Work required: For the entries below, the result should be an exact transcription of the lines from the one with "Predicted complex (target, then" up to and including the one with "structure tokens, strides", and only those.

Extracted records
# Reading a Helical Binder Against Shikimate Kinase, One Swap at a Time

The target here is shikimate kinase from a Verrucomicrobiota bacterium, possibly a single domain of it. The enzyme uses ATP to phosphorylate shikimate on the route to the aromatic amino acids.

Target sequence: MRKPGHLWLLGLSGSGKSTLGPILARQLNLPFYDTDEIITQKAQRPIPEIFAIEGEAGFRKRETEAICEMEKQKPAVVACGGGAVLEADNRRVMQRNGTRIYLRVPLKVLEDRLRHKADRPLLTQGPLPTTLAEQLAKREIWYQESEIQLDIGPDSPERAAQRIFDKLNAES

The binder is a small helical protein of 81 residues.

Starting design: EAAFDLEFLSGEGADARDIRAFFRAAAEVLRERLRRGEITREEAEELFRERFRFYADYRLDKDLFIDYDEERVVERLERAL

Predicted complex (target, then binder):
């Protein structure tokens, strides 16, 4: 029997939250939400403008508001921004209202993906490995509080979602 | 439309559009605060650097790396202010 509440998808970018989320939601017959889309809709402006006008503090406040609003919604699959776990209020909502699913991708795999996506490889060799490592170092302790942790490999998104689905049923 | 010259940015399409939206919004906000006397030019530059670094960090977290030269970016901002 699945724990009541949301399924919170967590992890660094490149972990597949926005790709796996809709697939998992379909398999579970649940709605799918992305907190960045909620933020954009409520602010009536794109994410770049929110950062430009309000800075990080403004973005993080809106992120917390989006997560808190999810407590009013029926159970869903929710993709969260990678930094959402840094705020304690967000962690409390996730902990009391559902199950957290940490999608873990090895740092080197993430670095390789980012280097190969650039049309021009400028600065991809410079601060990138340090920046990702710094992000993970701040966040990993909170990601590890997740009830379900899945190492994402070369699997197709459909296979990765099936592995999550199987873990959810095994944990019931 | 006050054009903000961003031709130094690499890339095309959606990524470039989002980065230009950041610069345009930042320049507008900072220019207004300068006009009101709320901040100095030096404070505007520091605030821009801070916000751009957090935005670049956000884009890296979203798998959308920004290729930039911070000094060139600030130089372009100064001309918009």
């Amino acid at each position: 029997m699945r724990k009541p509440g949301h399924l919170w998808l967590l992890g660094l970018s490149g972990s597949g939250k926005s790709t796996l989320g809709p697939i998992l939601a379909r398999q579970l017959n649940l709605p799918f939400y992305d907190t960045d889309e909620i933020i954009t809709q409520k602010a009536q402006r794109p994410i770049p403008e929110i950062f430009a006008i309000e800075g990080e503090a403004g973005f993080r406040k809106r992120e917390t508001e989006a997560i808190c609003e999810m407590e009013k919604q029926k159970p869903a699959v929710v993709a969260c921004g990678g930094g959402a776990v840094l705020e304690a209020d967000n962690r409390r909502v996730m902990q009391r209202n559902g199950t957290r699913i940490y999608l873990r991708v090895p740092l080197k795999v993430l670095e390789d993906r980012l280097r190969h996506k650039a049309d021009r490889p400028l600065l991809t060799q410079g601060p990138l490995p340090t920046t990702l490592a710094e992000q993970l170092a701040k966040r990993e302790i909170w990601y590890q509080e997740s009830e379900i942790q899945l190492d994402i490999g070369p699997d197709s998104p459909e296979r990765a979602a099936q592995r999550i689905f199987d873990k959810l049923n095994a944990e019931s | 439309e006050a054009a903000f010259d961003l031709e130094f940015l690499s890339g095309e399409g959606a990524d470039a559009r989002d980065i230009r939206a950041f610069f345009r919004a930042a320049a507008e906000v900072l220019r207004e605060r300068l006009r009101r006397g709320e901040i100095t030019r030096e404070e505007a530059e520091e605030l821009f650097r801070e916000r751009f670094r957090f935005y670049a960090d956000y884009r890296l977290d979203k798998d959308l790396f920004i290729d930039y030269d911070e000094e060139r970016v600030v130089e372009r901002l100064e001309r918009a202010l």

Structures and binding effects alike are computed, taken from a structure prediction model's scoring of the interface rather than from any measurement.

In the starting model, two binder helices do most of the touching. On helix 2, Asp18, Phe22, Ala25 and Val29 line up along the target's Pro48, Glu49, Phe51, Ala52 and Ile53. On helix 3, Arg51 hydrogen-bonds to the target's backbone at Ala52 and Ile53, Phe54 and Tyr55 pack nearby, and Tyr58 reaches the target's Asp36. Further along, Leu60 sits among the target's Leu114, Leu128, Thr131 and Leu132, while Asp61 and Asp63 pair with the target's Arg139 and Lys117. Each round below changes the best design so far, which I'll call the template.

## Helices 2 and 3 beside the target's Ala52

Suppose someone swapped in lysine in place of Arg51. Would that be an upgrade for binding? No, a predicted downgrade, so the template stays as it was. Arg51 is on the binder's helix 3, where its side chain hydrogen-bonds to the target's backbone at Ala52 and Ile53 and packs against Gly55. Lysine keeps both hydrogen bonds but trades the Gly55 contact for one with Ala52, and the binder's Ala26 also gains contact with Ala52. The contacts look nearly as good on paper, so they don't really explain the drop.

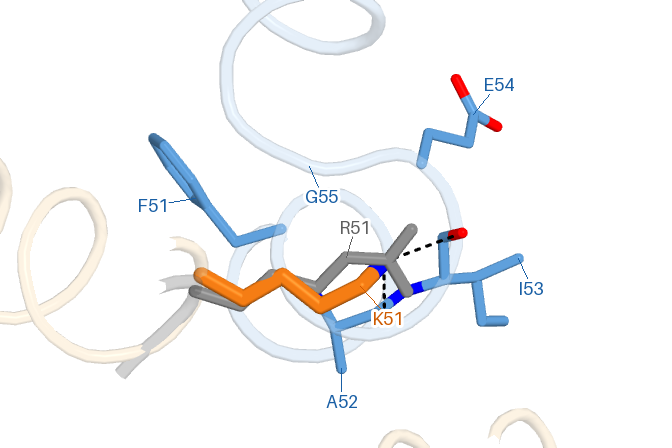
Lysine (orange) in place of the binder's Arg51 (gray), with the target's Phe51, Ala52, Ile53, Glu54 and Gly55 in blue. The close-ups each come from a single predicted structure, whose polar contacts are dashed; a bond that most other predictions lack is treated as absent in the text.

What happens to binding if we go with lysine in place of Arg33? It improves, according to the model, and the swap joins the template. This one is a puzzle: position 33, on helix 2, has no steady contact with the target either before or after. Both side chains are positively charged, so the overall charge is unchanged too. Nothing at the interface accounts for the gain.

Your response:
Predicted complex (target, then binder):
């Protein structure tokens, strides 16, 4: 029997939250939400403008508001921004209202993906490995509080979602 | 439309559009605060650097790396202010 509440998808970018989320939601017959889309809709402006006008503090406040609003919604699959776990209020909502699913991708795999996506490889060799490592170092302790942790490999998104689905049923 | 010259940015399409939206919004906000006397030019530059670094960090977290030269970016901002 699945724990009541949301399924919170967590992890660094490149972990597949926005790709796996809709697939998992379909398999579970649940709605799918992305907190960045909620933020954009409520602010009536794109994410770049929110950062430009309000800075990080403004973005993080809106992120917390989006997560808190999810407590009013029926159970869903929710993709969260990678930094959402840094705020304690967000962690409390996730902990009391559902199950957290940490999608873990090895740092080197993430670095390789980012280097190969650039049309021009400028600065991809410079601060990138340090920046990702710094992000993970701040966040990993909170990601590890997740009830379900899945190492994402070369699997197709459909296979990765099936592995999550199987873990959810095994944990019931 | 006050054009903000961003031709130094690499890339095309959606990524470039989002980065230009950041610069345009930042320049507008900072220019207004300068006009009101709320901040100095030096404070505007520091605030821009801070916000751009957090935005670049956000884009890296979203798998959308920004290729930039911070000094060139600030130089372009100064001309918009």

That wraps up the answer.